* _WHAT TO WORK ON_
With both ends included, repeat exactly the lines of the entries below from the one containing "Student: With heavy" down to the one containing "Tutor: Yes, much", and no others.

* _DATA FOR REVIEW_
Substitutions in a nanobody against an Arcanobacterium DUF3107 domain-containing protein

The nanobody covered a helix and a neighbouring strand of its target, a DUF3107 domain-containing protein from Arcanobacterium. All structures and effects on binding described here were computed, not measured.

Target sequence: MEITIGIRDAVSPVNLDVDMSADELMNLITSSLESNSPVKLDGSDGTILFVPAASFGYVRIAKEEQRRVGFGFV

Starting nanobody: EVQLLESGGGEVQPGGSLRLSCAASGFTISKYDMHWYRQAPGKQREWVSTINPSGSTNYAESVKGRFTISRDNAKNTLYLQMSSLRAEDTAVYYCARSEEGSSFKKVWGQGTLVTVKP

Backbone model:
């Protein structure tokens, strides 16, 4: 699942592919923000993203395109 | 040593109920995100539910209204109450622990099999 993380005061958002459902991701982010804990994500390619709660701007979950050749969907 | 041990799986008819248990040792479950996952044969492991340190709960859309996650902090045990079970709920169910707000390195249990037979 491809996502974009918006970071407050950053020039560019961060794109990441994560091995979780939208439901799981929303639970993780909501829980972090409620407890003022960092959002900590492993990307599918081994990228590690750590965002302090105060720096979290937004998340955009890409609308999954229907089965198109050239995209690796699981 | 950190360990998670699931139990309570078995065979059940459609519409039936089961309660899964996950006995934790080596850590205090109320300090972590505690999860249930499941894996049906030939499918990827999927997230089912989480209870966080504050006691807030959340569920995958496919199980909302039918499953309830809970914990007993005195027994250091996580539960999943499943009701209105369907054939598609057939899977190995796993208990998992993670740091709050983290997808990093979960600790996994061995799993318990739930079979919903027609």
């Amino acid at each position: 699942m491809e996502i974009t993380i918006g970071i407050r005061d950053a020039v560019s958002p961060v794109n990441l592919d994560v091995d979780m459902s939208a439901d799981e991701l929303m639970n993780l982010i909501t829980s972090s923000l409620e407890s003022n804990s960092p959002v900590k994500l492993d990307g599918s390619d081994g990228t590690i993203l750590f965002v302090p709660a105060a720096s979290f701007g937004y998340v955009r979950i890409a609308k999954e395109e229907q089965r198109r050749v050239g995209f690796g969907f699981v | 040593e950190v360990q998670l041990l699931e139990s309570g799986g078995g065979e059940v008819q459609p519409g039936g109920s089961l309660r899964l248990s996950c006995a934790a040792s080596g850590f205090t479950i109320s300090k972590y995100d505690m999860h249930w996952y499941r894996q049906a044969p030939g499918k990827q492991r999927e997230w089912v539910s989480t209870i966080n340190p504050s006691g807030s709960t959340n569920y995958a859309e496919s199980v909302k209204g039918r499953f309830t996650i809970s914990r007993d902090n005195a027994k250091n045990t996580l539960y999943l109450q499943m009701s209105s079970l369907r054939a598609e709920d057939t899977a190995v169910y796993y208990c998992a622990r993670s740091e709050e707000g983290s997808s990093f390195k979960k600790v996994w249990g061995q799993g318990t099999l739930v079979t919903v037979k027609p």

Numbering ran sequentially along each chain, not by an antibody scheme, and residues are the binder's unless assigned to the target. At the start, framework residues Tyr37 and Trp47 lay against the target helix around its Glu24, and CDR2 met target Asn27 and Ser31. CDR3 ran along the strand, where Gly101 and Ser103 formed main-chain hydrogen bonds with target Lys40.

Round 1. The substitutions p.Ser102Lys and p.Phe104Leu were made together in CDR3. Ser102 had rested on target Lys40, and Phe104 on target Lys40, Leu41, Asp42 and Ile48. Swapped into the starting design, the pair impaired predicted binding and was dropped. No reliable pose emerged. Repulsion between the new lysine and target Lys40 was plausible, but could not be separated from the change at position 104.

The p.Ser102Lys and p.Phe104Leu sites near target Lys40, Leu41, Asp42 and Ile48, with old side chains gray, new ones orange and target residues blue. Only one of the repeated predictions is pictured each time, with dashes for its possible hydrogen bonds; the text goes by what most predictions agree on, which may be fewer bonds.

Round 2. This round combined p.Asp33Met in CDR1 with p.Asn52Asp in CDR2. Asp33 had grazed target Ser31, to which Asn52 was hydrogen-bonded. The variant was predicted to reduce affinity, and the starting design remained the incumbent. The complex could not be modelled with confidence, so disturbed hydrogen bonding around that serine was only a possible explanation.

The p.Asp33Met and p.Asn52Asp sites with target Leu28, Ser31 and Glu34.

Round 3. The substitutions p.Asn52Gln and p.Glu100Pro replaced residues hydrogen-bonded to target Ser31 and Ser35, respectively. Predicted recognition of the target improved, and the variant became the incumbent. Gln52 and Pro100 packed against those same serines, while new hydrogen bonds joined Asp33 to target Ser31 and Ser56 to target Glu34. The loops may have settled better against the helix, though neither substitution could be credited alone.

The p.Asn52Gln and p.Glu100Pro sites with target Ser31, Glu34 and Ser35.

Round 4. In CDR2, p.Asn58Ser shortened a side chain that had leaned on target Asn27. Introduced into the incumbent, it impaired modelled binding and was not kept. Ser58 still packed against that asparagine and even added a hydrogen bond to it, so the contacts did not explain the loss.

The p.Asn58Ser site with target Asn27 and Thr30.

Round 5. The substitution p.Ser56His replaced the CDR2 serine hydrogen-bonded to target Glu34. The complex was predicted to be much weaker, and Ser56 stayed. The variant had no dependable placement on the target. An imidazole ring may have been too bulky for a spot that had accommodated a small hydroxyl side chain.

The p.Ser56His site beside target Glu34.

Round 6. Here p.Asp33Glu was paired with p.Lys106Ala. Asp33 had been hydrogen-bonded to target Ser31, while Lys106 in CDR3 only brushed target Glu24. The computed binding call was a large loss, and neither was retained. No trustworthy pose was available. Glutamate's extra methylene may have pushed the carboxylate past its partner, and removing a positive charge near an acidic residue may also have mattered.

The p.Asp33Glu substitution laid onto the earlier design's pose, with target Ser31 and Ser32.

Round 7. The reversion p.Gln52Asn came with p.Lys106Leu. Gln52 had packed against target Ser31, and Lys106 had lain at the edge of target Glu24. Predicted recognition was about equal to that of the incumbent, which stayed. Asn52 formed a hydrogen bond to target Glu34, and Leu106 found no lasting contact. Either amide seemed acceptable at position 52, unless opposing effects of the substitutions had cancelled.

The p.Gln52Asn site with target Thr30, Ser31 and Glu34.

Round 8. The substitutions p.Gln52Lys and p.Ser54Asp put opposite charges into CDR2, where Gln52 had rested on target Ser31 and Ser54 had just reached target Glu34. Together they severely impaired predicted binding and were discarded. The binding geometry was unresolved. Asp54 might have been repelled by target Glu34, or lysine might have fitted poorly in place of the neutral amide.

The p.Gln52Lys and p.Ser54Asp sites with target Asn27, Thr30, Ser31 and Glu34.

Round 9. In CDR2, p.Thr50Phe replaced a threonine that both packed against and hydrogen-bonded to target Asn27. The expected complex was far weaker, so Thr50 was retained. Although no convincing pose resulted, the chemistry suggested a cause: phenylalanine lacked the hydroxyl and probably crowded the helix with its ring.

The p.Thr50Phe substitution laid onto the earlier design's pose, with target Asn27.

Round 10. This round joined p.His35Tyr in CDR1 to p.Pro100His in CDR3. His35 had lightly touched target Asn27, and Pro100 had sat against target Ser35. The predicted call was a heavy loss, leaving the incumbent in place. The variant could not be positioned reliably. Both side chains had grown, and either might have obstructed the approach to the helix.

--

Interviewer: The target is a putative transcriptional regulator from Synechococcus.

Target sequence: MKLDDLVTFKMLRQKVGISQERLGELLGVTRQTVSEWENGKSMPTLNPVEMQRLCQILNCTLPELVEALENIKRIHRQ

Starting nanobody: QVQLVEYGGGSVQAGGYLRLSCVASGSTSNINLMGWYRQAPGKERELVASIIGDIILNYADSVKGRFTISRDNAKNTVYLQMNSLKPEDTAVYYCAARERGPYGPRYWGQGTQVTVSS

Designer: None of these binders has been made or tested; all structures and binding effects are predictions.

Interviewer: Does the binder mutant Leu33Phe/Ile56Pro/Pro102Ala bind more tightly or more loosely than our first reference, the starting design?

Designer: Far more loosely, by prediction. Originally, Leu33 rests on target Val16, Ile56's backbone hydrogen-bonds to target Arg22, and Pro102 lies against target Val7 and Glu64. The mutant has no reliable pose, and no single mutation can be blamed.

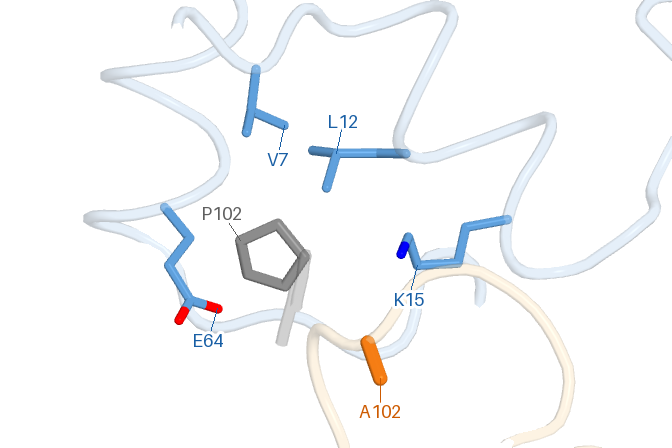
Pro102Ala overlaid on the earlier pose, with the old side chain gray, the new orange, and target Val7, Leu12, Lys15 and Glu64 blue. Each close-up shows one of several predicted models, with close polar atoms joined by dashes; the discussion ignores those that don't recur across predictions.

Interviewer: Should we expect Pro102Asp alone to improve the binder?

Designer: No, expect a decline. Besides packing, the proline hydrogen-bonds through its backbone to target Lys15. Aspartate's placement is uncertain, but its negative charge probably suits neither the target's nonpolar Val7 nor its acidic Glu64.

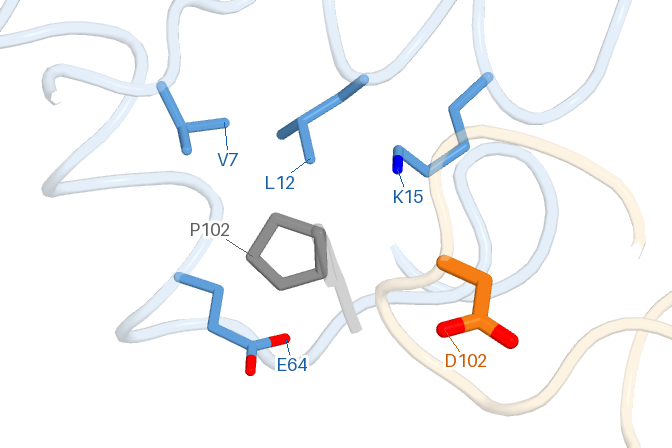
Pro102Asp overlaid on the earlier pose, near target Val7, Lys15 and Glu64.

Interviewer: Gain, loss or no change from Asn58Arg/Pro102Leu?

==

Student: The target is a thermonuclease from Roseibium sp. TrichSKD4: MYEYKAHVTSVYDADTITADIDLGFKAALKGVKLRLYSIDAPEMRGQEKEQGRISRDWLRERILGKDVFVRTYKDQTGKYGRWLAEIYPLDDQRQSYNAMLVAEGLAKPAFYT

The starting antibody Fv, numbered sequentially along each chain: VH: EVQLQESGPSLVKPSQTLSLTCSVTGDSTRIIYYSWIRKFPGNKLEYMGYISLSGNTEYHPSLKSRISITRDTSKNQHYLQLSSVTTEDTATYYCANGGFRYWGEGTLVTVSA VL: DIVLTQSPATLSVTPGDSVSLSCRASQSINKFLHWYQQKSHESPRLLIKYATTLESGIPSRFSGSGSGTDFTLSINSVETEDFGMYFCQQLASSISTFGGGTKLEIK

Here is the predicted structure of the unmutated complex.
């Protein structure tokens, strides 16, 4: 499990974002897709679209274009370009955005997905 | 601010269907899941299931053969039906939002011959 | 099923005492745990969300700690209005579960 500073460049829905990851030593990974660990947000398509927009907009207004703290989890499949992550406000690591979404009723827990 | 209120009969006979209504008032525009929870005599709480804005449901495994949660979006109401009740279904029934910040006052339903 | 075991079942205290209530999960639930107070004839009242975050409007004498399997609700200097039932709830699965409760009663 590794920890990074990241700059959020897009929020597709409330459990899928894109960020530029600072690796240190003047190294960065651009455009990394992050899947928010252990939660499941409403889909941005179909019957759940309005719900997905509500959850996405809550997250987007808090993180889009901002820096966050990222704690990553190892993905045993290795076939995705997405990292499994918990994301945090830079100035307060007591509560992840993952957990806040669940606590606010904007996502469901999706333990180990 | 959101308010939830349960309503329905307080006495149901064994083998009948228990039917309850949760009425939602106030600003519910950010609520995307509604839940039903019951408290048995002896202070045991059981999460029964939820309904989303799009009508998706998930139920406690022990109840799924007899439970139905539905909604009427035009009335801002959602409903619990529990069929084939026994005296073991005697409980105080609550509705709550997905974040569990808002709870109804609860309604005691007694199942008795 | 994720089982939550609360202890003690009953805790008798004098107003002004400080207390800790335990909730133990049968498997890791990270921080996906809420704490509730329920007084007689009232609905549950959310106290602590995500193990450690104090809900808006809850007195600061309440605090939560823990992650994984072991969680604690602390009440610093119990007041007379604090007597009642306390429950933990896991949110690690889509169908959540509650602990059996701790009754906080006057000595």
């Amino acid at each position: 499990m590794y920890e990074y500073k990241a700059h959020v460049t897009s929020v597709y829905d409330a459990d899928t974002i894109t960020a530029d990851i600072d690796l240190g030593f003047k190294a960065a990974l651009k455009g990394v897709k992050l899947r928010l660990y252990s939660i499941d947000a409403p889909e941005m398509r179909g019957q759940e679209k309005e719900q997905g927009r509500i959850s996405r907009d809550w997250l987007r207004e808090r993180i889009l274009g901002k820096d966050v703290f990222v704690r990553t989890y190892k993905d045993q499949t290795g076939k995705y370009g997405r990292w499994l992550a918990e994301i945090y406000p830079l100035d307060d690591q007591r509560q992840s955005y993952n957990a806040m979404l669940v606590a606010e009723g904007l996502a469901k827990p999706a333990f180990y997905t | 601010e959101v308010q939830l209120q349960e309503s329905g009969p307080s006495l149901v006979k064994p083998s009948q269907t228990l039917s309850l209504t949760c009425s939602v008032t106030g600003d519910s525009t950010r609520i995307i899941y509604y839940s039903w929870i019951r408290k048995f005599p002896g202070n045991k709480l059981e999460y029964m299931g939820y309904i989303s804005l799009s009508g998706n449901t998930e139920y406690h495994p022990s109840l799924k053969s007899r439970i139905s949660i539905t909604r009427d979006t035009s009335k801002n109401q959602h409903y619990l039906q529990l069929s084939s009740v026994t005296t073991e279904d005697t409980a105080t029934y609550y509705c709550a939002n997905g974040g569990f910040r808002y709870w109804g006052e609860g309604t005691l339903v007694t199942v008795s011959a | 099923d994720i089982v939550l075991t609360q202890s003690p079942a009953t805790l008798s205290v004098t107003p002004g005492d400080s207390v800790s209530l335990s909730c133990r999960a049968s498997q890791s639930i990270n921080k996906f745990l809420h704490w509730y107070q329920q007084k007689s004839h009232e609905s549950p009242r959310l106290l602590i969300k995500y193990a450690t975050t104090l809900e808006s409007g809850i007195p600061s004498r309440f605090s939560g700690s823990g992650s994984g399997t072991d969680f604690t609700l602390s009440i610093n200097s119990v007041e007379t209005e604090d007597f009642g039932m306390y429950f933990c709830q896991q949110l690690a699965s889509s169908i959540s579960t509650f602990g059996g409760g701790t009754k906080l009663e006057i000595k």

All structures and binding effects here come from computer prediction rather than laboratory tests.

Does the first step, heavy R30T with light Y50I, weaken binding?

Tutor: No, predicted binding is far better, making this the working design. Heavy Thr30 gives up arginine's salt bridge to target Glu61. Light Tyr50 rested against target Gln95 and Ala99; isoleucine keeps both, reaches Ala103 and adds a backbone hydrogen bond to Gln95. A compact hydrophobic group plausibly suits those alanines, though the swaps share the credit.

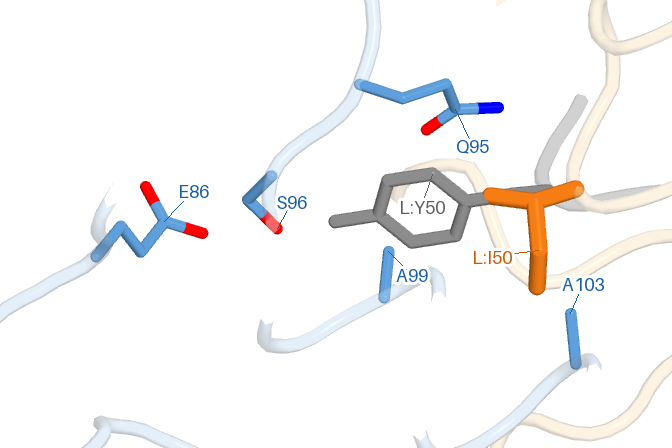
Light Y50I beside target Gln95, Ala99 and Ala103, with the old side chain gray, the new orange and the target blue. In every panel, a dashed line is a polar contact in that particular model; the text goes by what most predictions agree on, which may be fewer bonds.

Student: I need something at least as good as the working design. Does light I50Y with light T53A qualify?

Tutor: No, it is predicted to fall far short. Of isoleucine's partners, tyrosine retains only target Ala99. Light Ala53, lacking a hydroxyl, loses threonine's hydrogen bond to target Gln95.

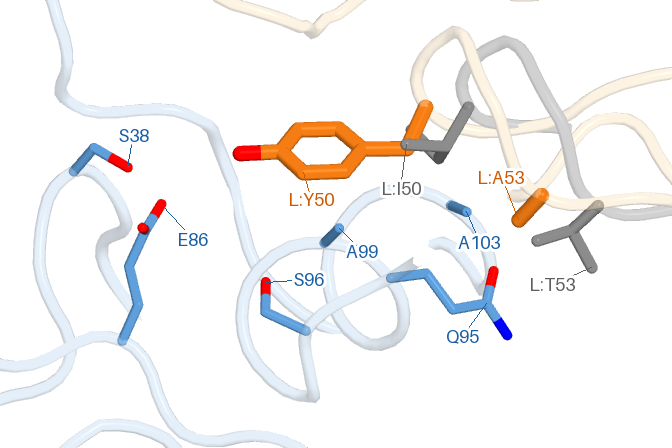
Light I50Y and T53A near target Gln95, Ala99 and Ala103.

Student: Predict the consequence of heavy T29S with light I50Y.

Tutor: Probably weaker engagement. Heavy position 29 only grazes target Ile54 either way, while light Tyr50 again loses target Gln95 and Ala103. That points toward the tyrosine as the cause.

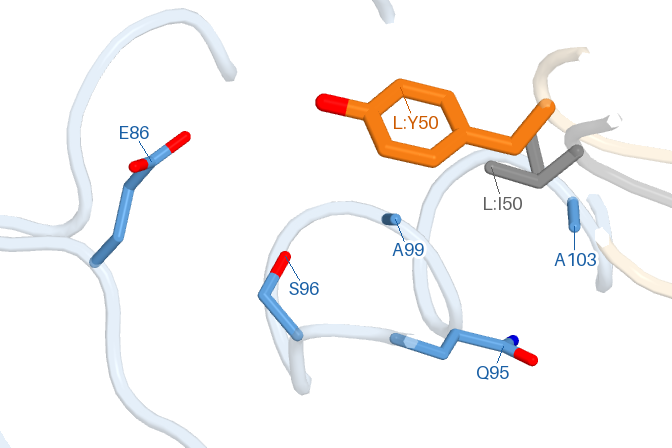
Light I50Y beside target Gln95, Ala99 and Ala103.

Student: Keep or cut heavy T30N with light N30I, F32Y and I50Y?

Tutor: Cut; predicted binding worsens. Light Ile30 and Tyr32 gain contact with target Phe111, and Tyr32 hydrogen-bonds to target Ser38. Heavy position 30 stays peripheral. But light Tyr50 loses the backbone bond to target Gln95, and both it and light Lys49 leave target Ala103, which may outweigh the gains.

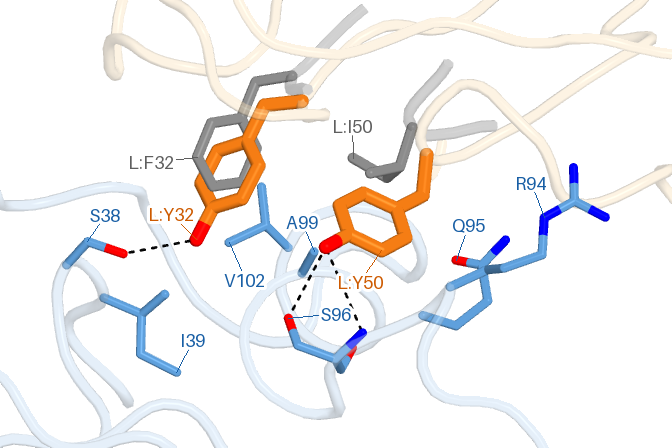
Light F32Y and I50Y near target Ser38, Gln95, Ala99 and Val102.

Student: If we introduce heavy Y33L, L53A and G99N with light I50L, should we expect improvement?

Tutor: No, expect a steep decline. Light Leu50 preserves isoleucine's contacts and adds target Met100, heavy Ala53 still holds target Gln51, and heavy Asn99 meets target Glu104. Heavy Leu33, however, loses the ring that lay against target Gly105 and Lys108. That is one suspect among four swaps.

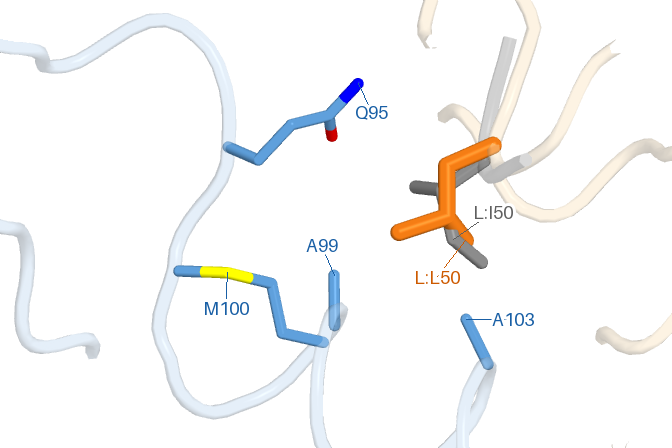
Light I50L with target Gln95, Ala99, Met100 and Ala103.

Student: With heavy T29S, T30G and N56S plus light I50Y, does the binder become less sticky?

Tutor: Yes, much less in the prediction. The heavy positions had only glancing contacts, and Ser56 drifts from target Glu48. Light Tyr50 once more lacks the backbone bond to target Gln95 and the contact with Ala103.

* _ANSWER SPACE_
Student: With heavy T29S, T30G and N56S plus light I50Y, does the binder become less sticky?

Tutor: Yes, much less in the prediction. The heavy positions had only glancing contacts, and Ser56 drifts from target Glu48. Light Tyr50 once more lacks the backbone bond to target Gln95 and the contact with Ala103.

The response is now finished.